How can I make the feet not spaz out out like that when I unpress a walk key? I want it nice and smooth, and this is far from! Thanks :smiley:

A couple things you can do to fix. First - turn on foot IK in the inspector. This will make the feet lock to the ground so they don’t slide all over the place.

Second - if you want the transition to look better without editing or adding animation - you can turn on/off ‘has exit time’ on the transition. This will make the animation complete the cycle before exiting to the idle pose. But this will make the controller feel like there is lag in the animations (less responsive).

Third Option - If the player is going to be making short jerky movements like you are doing in the video (similar to stealth movement in games like metal gear or splinter cell) I would set up the animation controller differently. The changes I would make would be to have the animations pause when the directional key is released instead of the state machine transitioning back to idle pose. By having the animation pause until the player continues to push the directional key the animation will look smoother/more realistic. The movement setup of the games mentioned above usually transitioned the animation state back into a crouching/standing idle after several seconds of player inactive input. So the character is not always locked into the paused animation state.

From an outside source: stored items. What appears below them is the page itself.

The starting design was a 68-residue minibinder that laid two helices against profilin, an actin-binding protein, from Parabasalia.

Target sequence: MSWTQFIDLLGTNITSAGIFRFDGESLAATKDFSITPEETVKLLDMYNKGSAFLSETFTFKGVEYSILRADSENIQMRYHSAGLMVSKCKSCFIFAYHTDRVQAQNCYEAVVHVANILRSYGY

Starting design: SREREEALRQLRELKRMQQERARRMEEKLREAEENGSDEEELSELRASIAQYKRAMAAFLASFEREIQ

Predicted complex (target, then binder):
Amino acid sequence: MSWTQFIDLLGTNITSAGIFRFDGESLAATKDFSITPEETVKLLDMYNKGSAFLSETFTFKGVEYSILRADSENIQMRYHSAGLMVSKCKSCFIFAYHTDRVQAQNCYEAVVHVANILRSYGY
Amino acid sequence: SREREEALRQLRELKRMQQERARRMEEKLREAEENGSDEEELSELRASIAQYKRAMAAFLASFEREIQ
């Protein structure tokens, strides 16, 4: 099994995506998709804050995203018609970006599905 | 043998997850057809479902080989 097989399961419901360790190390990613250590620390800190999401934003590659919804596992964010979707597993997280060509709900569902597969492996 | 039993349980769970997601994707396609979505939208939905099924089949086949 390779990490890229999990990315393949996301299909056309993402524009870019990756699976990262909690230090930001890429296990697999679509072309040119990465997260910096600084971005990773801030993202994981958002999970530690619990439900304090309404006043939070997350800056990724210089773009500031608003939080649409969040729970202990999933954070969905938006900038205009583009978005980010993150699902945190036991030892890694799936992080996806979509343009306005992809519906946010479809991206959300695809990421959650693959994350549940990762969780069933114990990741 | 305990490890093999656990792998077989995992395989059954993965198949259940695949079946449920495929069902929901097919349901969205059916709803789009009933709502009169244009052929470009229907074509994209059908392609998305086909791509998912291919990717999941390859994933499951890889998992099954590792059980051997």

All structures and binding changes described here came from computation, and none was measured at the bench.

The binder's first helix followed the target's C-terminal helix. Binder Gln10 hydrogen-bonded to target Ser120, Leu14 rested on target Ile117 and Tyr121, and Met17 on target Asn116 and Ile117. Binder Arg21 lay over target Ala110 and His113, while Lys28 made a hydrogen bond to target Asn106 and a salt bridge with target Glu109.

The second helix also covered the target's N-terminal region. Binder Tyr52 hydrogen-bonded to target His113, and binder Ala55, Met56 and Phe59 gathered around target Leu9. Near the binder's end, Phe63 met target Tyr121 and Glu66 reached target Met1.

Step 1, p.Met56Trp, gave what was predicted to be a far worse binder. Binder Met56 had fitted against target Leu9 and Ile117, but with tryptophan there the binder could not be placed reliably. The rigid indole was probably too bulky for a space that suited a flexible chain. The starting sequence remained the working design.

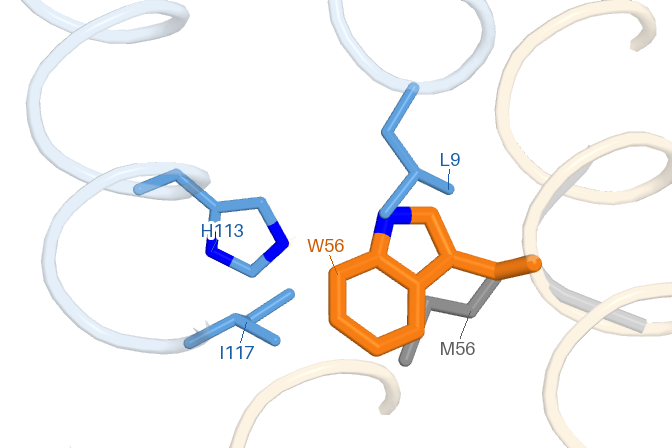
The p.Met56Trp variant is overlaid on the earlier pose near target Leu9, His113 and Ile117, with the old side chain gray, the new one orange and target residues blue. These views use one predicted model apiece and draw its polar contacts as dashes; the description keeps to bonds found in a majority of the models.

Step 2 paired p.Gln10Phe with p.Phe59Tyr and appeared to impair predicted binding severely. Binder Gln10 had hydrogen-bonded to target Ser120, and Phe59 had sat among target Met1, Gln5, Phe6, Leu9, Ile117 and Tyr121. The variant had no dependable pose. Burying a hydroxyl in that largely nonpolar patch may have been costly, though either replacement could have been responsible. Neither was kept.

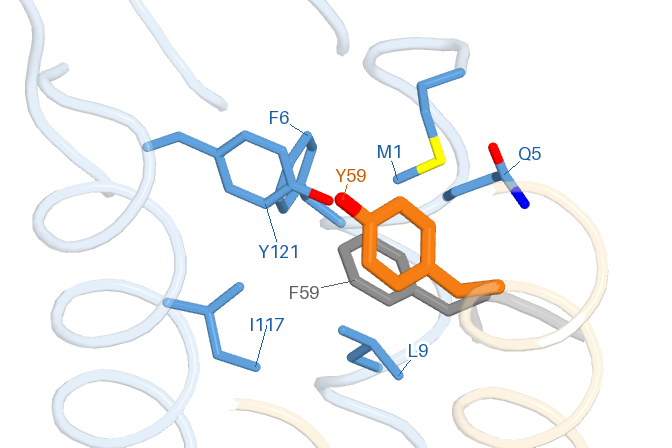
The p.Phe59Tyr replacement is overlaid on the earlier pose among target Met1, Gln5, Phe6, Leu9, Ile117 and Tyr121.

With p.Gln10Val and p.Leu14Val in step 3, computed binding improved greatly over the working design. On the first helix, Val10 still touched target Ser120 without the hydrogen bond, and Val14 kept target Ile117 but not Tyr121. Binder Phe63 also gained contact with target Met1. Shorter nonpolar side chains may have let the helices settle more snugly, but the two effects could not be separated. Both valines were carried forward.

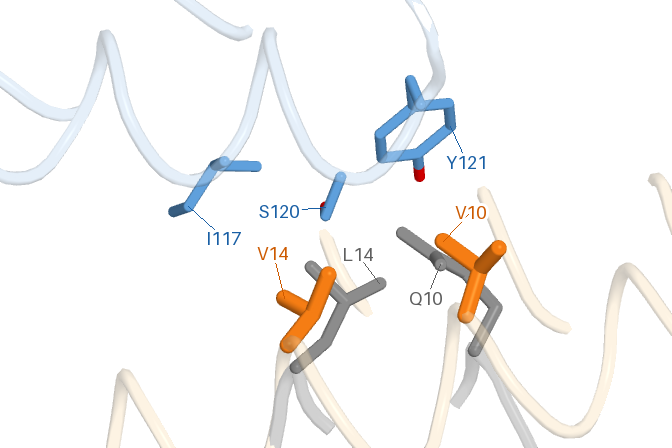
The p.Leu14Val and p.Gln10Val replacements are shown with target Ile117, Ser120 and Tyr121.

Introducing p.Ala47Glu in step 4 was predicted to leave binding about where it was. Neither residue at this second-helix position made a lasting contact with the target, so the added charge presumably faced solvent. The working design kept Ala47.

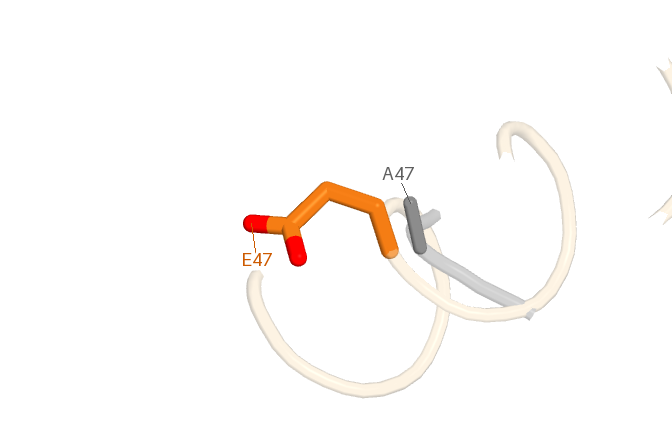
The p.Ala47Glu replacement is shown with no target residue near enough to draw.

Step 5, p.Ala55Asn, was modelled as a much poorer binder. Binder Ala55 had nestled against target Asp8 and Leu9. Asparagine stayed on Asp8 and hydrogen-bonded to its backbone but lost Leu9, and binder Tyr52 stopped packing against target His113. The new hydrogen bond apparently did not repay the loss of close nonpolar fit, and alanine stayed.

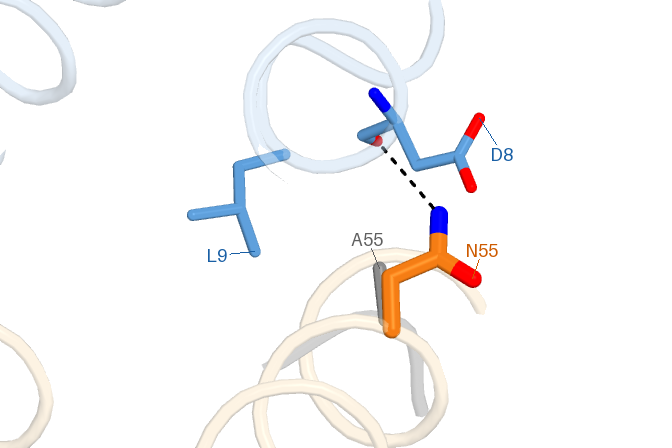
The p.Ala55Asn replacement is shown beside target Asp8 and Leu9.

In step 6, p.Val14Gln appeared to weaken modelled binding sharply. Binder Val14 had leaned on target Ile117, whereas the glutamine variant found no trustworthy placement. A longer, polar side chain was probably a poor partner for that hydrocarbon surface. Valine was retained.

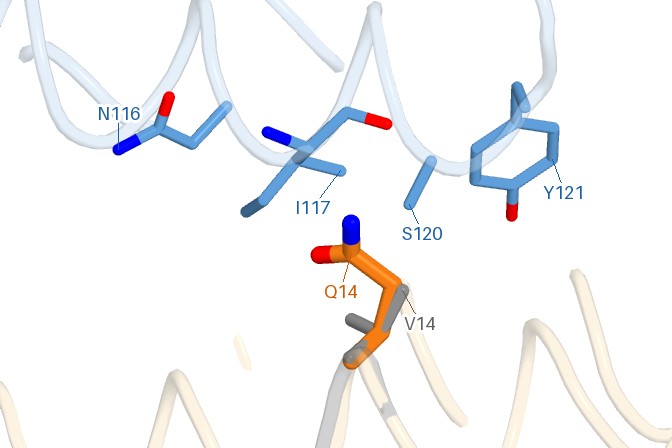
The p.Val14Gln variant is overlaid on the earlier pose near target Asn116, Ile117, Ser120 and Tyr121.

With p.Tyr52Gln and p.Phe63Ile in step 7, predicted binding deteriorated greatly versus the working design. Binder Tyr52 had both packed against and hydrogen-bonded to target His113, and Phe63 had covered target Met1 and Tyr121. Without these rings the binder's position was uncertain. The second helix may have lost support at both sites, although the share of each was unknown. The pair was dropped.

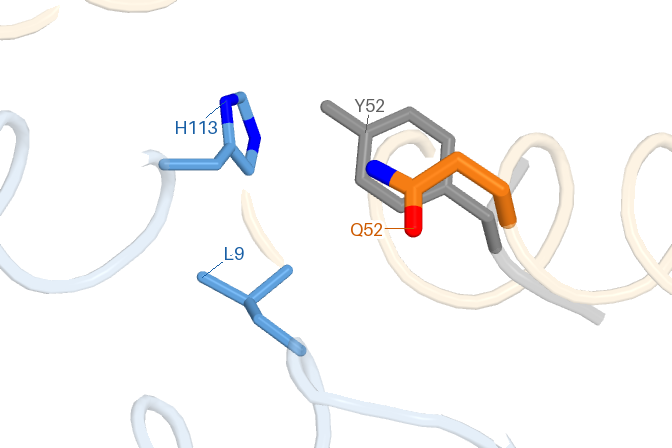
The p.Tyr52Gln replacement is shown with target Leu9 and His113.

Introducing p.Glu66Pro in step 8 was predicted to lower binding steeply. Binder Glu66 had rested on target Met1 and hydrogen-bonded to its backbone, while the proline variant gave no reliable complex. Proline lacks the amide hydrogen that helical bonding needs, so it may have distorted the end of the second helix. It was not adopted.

Fourth Option - Provide additional animations for the state machine that are smaller and allow for nicer looking transitions out of a walk cycle that has only played half way through.
This is an advanced set up and is not something I would recommend with out two experienced developers (one programmer, one animator) working on getting the controller set up correctly.
By breaking down the animation cycles into smaller segments left foot walk, right foot walk, left foot transition to idle, right foot transition to idle, etc etc - a developer can have finer control of a characters transitions from one state to the other. The trade off is the animation cycles have to be created with this in mind, and the state machine will be a lot more complex - and more difficult to get set up correctly. But the results are better - once the state machine is perfect. This is a standard animation flow for fighting games, or 3rd person stealth games, or other games that require minute control of the character - with transitions set up to transition out of any cycle into any cycle - and still look clean and smooth.